◆ Available data
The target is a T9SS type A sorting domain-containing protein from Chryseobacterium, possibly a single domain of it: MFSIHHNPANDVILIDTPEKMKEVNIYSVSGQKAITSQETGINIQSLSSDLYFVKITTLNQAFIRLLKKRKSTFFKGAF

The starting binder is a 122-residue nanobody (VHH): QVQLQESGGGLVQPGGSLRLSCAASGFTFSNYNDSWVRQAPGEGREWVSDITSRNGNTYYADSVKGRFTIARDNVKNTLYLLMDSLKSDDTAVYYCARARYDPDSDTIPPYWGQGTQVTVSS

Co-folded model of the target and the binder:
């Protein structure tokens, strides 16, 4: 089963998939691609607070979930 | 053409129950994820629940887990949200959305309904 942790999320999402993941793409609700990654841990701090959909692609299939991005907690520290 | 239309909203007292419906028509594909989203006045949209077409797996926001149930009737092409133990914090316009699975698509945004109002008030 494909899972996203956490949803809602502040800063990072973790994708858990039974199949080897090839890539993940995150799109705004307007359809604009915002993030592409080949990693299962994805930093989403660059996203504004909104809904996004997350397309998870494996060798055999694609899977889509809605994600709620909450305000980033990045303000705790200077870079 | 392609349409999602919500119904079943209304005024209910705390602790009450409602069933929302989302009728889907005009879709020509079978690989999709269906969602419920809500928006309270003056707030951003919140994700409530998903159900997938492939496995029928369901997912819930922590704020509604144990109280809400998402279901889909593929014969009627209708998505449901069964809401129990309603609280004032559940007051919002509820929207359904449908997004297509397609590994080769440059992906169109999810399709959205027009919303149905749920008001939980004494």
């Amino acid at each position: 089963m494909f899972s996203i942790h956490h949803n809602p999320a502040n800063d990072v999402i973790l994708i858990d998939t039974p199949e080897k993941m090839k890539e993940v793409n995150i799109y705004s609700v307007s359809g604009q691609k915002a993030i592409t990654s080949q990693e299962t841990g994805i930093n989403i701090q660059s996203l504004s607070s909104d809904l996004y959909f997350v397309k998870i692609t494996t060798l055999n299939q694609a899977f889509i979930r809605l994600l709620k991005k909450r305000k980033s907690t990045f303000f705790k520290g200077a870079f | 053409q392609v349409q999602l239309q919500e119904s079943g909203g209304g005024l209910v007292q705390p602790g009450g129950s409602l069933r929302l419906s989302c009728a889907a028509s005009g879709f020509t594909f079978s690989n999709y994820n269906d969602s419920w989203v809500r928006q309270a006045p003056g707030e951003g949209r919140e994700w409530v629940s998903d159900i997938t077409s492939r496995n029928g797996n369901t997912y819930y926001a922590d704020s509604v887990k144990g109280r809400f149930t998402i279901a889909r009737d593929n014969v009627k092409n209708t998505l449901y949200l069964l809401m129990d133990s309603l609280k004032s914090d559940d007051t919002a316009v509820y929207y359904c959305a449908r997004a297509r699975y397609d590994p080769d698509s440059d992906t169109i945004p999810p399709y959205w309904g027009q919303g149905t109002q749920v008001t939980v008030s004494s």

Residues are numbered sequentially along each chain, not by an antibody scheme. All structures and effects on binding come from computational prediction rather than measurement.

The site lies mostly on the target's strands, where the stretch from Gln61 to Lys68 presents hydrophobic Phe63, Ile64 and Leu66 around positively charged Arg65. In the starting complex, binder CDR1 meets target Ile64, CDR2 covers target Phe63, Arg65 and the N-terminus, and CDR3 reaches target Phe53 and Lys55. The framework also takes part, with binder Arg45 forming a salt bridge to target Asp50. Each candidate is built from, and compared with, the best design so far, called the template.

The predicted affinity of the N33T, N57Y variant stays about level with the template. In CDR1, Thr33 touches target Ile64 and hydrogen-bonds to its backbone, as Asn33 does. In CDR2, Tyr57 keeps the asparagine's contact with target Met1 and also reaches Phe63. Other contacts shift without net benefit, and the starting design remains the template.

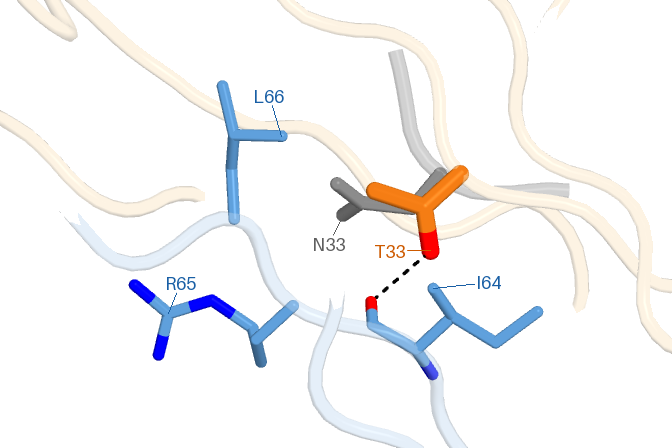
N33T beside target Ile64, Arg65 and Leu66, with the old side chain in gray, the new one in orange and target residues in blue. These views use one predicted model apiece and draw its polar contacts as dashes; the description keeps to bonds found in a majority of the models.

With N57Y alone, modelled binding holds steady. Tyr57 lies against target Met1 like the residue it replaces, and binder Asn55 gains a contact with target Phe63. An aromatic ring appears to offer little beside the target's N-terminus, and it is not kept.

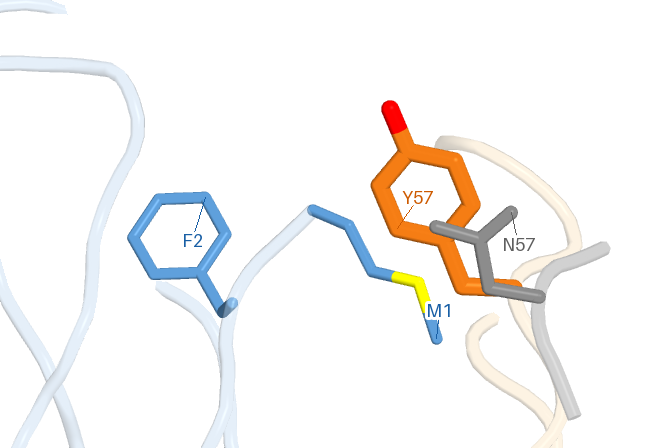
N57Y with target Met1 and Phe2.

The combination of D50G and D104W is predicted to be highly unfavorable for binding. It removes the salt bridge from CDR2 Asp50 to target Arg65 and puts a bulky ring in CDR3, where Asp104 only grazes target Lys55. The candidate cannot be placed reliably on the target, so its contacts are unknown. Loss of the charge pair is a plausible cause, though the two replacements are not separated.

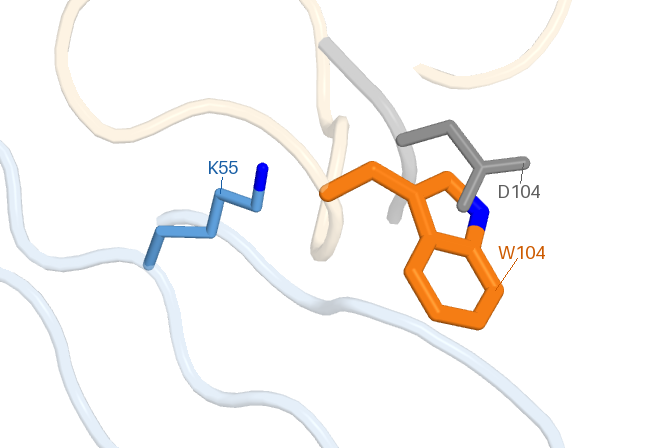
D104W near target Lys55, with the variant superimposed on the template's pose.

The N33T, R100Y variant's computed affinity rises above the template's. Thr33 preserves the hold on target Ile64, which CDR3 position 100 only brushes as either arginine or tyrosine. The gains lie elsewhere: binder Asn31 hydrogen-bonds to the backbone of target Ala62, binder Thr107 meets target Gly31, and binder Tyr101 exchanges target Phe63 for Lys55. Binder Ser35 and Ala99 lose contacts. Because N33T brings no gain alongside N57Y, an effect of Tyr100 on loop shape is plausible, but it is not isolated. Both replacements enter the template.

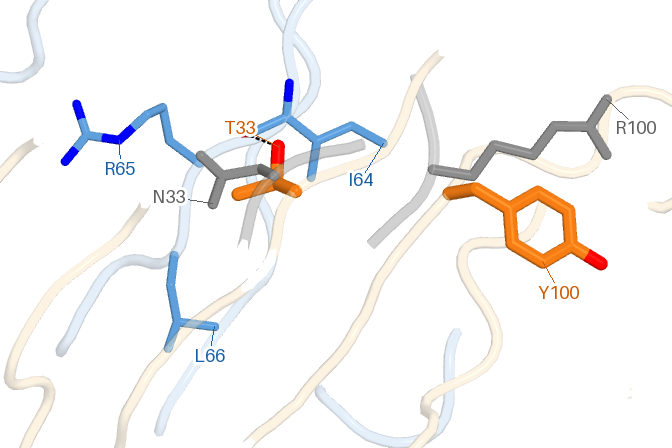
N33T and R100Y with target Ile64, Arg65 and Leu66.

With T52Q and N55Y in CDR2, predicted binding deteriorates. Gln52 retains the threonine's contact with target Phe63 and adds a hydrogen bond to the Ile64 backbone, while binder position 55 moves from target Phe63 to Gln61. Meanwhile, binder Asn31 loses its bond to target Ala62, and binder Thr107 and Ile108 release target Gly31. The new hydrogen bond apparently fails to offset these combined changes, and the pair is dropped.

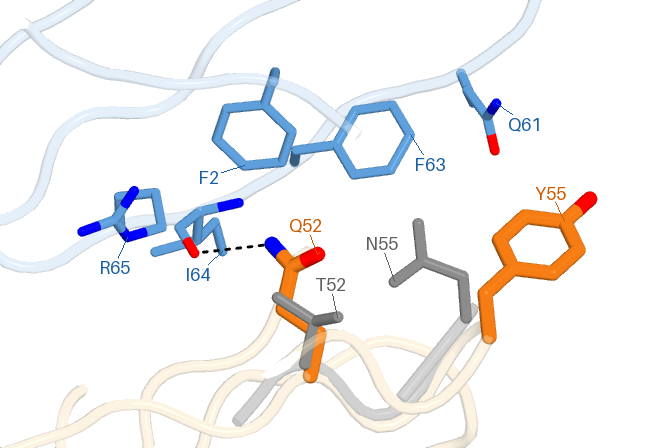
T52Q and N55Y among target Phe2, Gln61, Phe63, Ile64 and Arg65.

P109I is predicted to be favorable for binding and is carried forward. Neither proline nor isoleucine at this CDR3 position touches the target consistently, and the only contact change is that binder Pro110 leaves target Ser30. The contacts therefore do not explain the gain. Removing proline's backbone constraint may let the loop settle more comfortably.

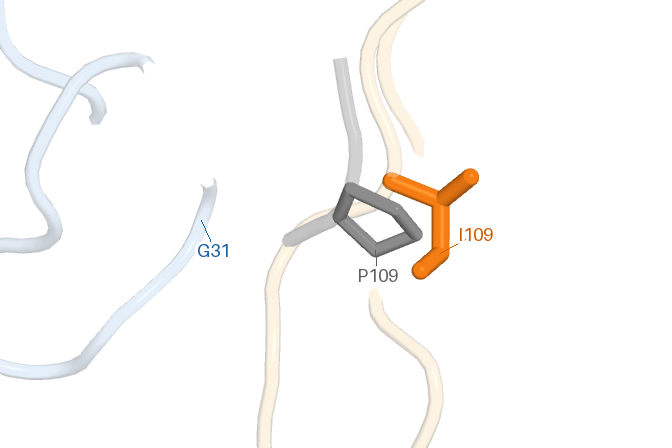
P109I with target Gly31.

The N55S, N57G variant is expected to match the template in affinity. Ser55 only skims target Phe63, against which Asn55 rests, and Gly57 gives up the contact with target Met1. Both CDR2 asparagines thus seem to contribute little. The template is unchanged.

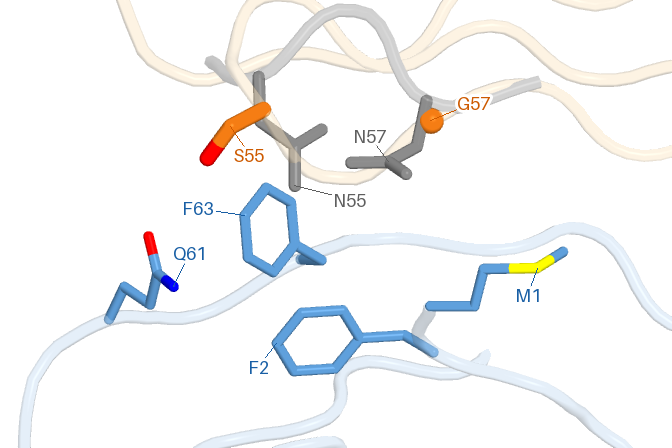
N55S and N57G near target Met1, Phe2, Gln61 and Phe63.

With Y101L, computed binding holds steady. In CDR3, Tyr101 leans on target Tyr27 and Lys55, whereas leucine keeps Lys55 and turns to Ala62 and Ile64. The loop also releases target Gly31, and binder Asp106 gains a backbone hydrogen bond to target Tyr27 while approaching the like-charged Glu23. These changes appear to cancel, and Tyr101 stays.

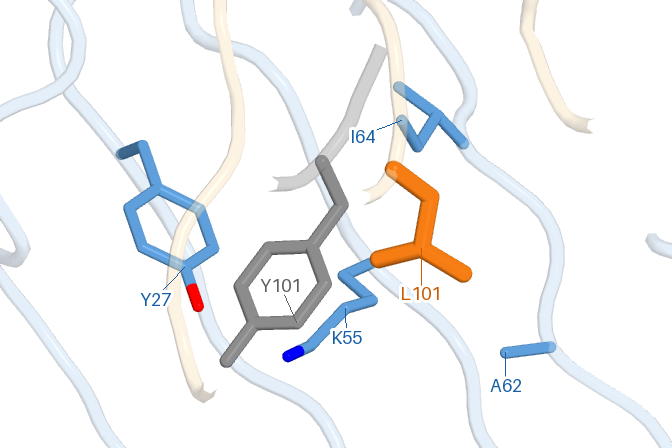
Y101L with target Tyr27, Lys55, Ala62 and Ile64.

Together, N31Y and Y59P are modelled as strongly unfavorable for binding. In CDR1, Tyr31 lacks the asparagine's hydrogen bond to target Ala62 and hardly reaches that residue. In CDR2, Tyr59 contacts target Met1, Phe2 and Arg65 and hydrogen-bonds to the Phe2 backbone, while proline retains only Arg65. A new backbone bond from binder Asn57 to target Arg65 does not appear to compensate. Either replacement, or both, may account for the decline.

◆ Exercise description
Write out every line in the data that holds the string "against".

◆ The completed task
With N57Y alone, modelled binding holds steady. Tyr57 lies against target Met1 like the residue it replaces, and binder Asn55 gains a contact with target Phe63. An aromatic ring appears to offer little beside the target's N-terminus, and it is not kept.
The N55S, N57G variant is expected to match the template in affinity. Ser55 only skims target Phe63, against which Asn55 rests, and Gly57 gives up the contact with target Met1. Both CDR2 asparagines thus seem to contribute little. The template is unchanged.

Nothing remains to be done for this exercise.